What is needed: Copy out the lines below that hold the word "NudC".

[Records from a data source]
-----

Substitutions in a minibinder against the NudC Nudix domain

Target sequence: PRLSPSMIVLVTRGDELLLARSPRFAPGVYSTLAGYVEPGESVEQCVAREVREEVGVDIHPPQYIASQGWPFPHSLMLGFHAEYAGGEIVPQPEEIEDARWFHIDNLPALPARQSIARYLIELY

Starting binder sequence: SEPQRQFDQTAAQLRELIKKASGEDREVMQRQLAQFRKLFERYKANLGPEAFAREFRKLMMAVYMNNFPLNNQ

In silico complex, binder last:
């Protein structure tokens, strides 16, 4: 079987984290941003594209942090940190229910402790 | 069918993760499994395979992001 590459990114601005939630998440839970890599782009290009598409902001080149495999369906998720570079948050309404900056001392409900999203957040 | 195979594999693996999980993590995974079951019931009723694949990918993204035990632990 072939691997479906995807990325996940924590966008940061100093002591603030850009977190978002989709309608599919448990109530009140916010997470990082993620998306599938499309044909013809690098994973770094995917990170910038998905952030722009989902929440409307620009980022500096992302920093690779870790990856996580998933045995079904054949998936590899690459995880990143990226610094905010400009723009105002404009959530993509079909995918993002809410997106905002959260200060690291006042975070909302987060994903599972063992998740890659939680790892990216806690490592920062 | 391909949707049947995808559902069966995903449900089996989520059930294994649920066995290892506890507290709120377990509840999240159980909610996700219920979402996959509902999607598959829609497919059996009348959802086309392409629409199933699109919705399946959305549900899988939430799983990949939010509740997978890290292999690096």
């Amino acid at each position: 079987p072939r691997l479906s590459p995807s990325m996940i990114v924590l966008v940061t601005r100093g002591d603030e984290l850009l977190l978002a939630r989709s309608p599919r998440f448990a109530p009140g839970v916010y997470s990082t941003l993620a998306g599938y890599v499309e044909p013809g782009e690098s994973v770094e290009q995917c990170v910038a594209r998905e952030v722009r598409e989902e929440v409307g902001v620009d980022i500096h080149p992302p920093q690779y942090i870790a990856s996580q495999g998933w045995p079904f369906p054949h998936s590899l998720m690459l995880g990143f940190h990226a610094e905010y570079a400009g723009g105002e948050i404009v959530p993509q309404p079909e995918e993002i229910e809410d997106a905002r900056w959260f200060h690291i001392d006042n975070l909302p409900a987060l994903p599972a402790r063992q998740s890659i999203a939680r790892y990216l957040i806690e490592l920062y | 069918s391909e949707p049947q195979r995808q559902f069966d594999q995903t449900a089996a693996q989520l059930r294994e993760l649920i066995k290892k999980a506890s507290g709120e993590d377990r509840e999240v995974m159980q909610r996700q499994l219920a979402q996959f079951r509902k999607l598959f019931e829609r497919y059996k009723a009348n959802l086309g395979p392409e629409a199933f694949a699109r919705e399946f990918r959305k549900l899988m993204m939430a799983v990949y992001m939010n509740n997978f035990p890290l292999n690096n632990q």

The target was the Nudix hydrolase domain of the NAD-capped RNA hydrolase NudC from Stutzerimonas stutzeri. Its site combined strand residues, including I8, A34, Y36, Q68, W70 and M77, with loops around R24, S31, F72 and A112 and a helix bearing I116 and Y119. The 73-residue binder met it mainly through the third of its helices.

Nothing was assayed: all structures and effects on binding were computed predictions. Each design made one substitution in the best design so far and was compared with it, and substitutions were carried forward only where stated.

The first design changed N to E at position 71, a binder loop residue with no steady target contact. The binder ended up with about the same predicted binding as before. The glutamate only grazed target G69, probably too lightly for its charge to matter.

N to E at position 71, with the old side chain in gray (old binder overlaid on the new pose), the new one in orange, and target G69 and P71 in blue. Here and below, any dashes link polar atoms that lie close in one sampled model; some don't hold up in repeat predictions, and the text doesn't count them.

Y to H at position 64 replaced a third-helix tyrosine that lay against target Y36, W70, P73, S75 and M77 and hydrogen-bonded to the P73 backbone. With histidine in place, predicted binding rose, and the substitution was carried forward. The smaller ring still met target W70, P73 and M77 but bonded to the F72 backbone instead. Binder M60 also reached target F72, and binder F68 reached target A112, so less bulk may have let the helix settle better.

-----

Exercise response:
Substitutions in a minibinder against the NudC Nudix domain
The target was the Nudix hydrolase domain of the NAD-capped RNA hydrolase NudC from Stutzerimonas stutzeri. Its site combined strand residues, including I8, A34, Y36, Q68, W70 and M77, with loops around R24, S31, F72 and A112 and a helix bearing I116 and Y119. The 73-residue binder met it mainly through the third of its helices.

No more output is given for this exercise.